- YOUR ASSIGNMENT:
Go through the material line by line and copy each one with the word "from".

- EXERCISE INPUTS:

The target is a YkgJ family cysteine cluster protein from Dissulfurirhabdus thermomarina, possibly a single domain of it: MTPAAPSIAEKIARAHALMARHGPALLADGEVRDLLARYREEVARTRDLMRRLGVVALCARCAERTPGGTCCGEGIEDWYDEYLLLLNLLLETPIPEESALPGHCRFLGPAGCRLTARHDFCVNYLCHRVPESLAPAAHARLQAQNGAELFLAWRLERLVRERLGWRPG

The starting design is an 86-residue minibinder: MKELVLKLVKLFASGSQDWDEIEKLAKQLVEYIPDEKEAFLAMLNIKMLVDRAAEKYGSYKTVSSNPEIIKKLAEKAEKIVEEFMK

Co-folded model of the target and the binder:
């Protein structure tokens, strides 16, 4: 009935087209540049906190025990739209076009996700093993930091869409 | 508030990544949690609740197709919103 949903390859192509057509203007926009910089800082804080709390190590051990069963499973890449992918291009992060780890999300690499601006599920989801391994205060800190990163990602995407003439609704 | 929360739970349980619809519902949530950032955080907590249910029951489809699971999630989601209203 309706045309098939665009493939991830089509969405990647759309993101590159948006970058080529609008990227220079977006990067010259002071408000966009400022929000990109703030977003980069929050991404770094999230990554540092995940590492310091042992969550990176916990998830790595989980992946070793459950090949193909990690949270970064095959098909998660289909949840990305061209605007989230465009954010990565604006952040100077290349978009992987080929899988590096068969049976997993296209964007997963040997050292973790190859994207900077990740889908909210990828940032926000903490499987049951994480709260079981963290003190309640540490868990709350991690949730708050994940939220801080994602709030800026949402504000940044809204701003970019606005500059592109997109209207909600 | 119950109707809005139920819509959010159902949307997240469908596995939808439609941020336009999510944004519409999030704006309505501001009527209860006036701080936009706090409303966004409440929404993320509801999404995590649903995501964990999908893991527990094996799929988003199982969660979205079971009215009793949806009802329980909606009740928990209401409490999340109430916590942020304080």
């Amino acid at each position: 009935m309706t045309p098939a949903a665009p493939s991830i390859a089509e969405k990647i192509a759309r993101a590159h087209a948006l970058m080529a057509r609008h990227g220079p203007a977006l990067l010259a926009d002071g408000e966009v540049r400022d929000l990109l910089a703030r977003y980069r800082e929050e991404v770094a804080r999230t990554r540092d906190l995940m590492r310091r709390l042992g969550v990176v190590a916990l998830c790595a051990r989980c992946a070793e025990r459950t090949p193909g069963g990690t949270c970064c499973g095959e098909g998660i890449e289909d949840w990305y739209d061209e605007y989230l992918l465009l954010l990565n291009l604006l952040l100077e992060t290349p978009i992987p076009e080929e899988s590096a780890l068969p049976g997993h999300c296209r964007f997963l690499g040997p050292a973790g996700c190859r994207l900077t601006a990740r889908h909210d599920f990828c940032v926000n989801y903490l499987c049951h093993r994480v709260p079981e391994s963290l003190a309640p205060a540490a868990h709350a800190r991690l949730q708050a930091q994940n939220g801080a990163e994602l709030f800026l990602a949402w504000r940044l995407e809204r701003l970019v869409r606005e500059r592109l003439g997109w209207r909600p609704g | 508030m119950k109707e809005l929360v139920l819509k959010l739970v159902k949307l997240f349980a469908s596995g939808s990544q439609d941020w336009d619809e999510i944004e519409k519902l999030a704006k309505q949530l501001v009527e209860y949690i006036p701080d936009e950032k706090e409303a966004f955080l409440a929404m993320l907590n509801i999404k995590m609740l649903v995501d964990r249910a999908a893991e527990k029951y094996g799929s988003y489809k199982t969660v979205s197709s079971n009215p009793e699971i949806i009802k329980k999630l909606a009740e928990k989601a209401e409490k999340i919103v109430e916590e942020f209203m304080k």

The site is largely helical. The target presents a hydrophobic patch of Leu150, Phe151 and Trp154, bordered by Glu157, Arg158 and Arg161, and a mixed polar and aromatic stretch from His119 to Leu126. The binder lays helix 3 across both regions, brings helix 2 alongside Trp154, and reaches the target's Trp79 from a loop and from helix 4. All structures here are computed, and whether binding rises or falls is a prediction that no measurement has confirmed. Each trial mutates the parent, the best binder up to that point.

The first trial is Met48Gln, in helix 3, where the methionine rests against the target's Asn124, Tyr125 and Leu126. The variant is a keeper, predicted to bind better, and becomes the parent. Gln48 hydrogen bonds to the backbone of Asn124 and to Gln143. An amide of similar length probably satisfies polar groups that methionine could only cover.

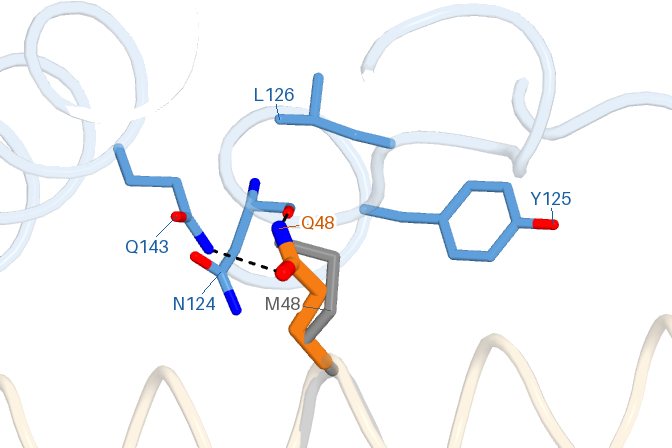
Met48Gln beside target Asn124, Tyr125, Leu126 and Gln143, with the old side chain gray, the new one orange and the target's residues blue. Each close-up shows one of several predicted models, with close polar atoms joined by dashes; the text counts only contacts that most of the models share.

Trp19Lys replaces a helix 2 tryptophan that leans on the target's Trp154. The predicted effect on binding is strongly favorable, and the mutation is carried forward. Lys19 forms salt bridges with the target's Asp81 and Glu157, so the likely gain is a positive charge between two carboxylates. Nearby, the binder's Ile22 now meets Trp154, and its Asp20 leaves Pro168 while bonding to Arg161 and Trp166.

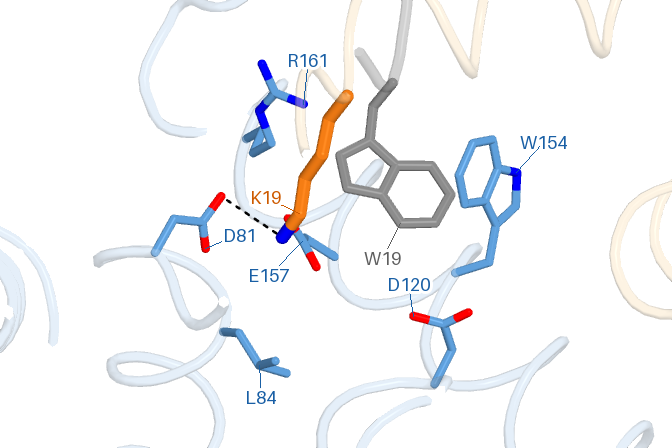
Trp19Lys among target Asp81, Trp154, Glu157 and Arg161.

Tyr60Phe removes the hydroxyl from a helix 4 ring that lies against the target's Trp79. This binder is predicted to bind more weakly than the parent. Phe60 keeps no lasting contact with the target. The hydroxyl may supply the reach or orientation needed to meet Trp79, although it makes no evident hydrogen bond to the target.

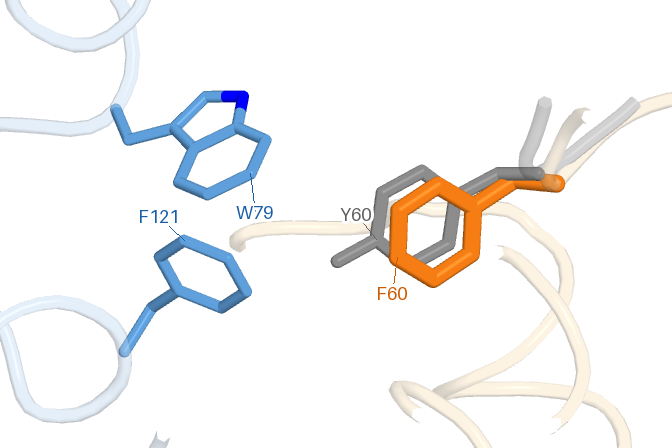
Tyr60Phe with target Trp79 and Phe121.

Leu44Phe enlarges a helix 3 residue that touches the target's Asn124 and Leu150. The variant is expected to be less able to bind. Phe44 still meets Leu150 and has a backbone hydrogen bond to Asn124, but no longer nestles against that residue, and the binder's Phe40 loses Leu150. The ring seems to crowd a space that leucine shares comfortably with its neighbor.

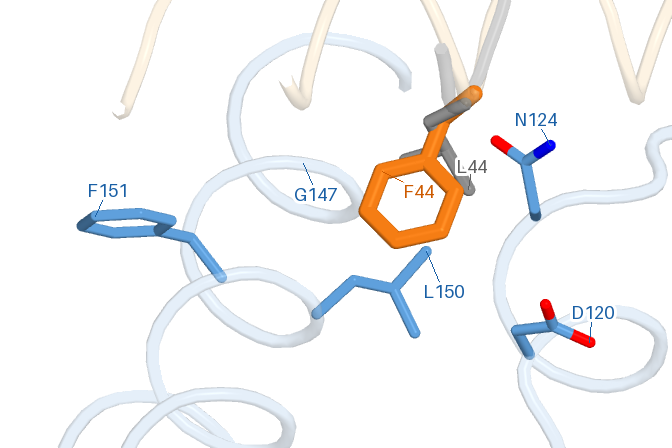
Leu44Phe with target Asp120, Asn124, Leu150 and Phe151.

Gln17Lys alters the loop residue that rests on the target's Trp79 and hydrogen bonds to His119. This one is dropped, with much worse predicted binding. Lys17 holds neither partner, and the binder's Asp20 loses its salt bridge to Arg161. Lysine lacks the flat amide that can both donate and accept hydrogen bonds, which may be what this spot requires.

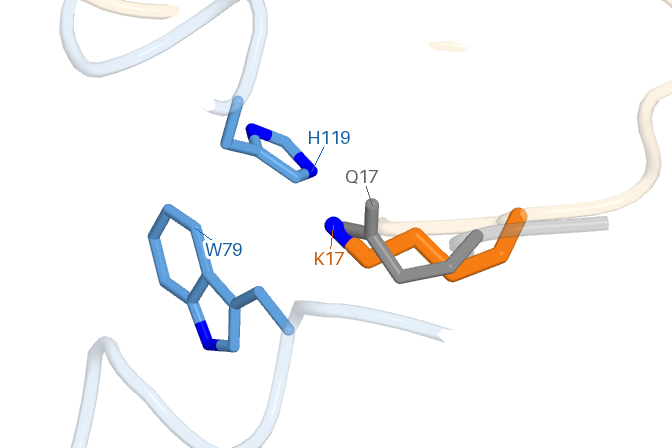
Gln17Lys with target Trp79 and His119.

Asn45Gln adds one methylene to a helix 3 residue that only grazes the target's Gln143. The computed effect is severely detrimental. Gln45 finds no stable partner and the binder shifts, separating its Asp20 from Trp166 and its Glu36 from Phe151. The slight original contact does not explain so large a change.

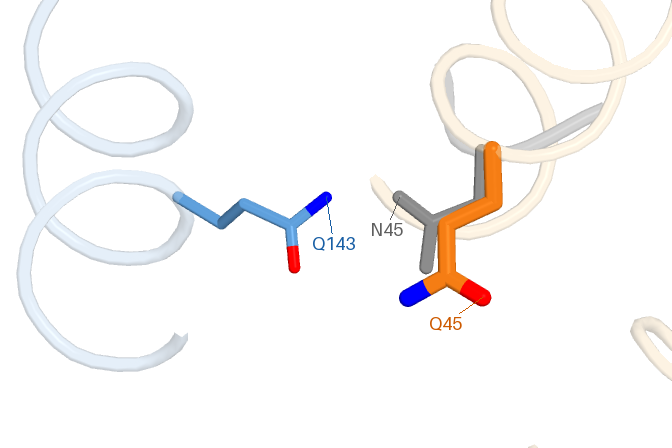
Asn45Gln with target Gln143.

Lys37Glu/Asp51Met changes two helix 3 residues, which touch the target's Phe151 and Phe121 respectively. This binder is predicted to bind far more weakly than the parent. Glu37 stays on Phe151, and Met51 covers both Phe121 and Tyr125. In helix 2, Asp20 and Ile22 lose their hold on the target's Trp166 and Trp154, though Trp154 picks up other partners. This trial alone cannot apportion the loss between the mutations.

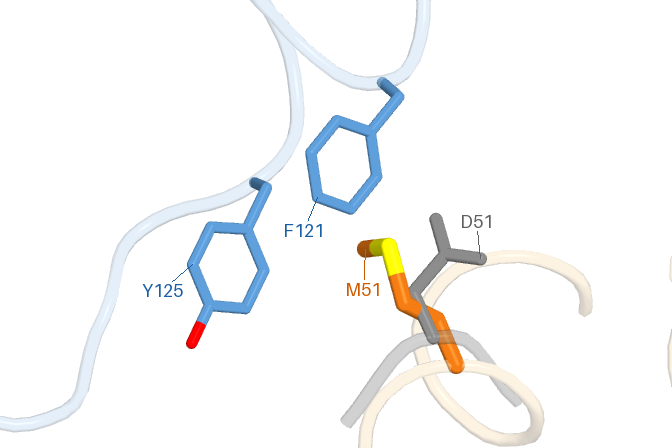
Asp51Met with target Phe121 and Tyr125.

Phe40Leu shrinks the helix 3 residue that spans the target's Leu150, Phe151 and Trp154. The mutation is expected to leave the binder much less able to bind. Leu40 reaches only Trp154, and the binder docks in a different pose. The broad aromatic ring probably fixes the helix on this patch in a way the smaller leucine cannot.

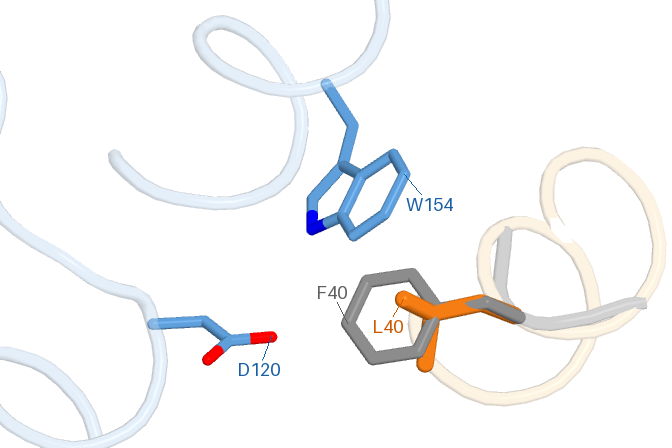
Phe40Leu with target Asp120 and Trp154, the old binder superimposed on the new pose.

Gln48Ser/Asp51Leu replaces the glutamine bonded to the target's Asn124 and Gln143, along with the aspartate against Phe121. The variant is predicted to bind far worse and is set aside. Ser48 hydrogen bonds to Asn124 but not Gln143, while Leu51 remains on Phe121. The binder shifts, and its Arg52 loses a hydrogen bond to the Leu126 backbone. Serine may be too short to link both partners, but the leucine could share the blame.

- RESPONSE FOR THIS EXERCISE:
The target is a YkgJ family cysteine cluster protein from Dissulfurirhabdus thermomarina, possibly a single domain of it: MTPAAPSIAEKIARAHALMARHGPALLADGEVRDLLARYREEVARTRDLMRRLGVVALCARCAERTPGGTCCGEGIEDWYDEYLLLLNLLLETPIPEESALPGHCRFLGPAGCRLTARHDFCVNYLCHRVPESLAPAAHARLQAQNGAELFLAWRLERLVRERLGWRPG
The site is largely helical. The target presents a hydrophobic patch of Leu150, Phe151 and Trp154, bordered by Glu157, Arg158 and Arg161, and a mixed polar and aromatic stretch from His119 to Leu126. The binder lays helix 3 across both regions, brings helix 2 alongside Trp154, and reaches the target's Trp79 from a loop and from helix 4. All structures here are computed, and whether binding rises or falls is a prediction that no measurement has confirmed. Each trial mutates the parent, the best binder up to that point.
Tyr60Phe removes the hydroxyl from a helix 4 ring that lies against the target's Trp79. This binder is predicted to bind more weakly than the parent. Phe60 keeps no lasting contact with the target. The hydroxyl may supply the reach or orientation needed to meet Trp79, although it makes no evident hydrogen bond to the target.
Asn45Gln adds one methylene to a helix 3 residue that only grazes the target's Gln143. The computed effect is severely detrimental. Gln45 finds no stable partner and the binder shifts, separating its Asp20 from Trp166 and its Glu36 from Phe151. The slight original contact does not explain so large a change.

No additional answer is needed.